KENYA – The World Bank in partnership with the government of Kenya has extended USS$1.1 million to dairy farmers in Limuru, found in Kiambu county to boost milk production.

According to the county government, the funding will assist in the installation of an Ultra Heated Treated (UHT) milk processing machine in the plant.

The implementation of the funds followed an agreement between the government, the World Bank, and the dairy farmers.

Bedan Kamau, the Limuru Dairy Farmers Co-operatives Society manager, reported that the World Bank had committed to partially fund the buying of the UHT processing machine.

“The machine costs Kes145m and the WB had already committed to granting us Kes100m and the farmers had also put aside Kes15m while the county government had promised to donate Kes30m toward the project, “ he said.

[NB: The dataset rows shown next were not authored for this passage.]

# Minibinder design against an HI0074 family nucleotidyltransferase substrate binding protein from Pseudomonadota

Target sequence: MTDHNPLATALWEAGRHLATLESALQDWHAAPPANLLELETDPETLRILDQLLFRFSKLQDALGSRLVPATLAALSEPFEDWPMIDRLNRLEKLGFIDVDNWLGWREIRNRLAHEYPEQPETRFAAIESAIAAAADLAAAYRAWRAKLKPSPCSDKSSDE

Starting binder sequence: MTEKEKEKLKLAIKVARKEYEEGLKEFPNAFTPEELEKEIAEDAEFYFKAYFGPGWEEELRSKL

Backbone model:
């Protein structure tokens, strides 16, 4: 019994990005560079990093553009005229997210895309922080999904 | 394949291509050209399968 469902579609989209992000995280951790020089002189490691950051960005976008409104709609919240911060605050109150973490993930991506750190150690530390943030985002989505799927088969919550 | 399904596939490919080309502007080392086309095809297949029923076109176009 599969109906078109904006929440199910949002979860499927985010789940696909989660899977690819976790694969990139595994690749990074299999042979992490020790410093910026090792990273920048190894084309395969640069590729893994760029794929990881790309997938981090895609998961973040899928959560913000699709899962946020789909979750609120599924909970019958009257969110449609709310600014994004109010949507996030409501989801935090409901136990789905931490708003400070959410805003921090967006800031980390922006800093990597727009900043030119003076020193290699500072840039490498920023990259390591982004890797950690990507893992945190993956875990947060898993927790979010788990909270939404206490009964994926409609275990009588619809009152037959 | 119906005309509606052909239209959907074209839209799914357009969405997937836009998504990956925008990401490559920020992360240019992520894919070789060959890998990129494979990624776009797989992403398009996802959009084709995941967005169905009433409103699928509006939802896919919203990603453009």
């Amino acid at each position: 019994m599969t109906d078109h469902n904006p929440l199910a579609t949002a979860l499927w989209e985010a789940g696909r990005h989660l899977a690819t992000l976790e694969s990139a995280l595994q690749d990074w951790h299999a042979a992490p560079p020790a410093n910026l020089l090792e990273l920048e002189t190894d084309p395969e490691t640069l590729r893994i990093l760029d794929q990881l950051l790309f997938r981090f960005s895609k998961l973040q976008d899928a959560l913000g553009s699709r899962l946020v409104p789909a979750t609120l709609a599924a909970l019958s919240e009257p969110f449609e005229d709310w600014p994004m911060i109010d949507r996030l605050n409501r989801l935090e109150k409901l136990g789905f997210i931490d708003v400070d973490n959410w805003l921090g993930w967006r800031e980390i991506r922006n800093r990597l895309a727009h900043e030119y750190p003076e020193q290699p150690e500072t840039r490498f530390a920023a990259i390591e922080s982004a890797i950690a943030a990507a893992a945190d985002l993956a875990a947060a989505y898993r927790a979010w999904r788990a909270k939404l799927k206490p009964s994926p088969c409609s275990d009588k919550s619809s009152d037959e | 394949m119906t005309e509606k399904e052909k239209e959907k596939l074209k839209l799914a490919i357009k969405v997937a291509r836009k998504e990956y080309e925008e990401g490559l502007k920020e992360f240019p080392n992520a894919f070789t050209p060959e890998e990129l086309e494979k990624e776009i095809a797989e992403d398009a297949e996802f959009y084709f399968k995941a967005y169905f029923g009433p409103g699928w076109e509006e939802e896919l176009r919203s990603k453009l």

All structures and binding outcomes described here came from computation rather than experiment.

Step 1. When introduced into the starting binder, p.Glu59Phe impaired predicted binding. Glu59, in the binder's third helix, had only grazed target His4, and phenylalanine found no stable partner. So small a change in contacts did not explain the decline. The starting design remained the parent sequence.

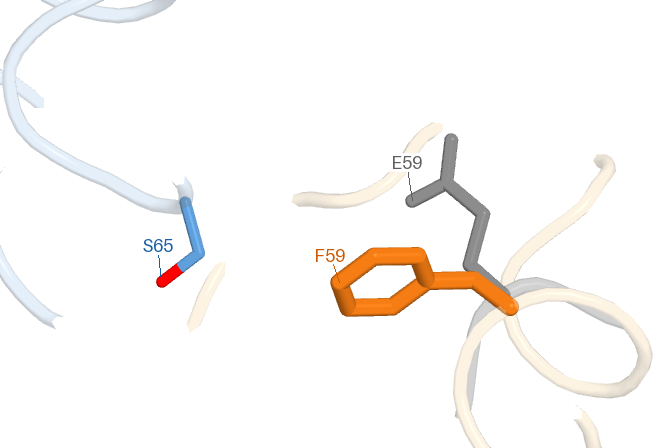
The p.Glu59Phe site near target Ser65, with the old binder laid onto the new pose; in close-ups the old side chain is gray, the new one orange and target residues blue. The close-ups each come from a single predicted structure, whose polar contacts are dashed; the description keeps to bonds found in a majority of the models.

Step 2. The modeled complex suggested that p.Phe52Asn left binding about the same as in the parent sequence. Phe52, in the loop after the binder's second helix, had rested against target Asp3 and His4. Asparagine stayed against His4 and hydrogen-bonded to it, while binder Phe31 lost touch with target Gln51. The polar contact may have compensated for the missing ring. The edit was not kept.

On his part, Limuru Dairy Cooperative Chairman Njuguna Chege said that the project would boost the fortunes of the Limuru dairy farmers cooperative which is wholly owned by smallholder farmers.

“Dairy farming is the backbone of our people’s economy, and the installation of the UHT machine can add value to farmers’ milk and increase productivity,” he noted.

Mr. Chege added that the machine, which is currently in use, has been one of the oldest in the country and the installation of a new one will have a tremendous impact on the county’s dairy sector.

 “We look forward to the project because it will save us from the middleman who buys out milk at a very low price since the dairy cooperation has no capacity to take all our milk,” Francis Kabunyi, a dairy farmer, affirmed.

The funding has brought hope to farmers who previously expressed their fear to lose the World Bank grant after the government’s reluctance to fulfill their Kes30 million pledge which was one of the conditions set by the donor toward the revival of the processing plant, analysts noted.

Meanwhile, research has shown that Kenya’s dairy sector is estimated at 14% of Kenya’s agricultural GDP with small-scale dairy farmers accounting for 56% of the total output.

It adds that the sector has 1.8 million smallholder farmers adding up to 80% of the total country’s dairy producers.

The government has therefore prioritized the industry in national strategy and plans to enhance catapulting growth despite the challenges faced in the sector.

At the beginning of the year, dairy farmers in Nyeri also benefited from a multi-million project milk processing plant set up by the Canadian government at Nyeri national polytechnic.

The plant establishment was part of Canada -Kenya’s education for employment program worth US$50 million across ten national polytechnics around the country.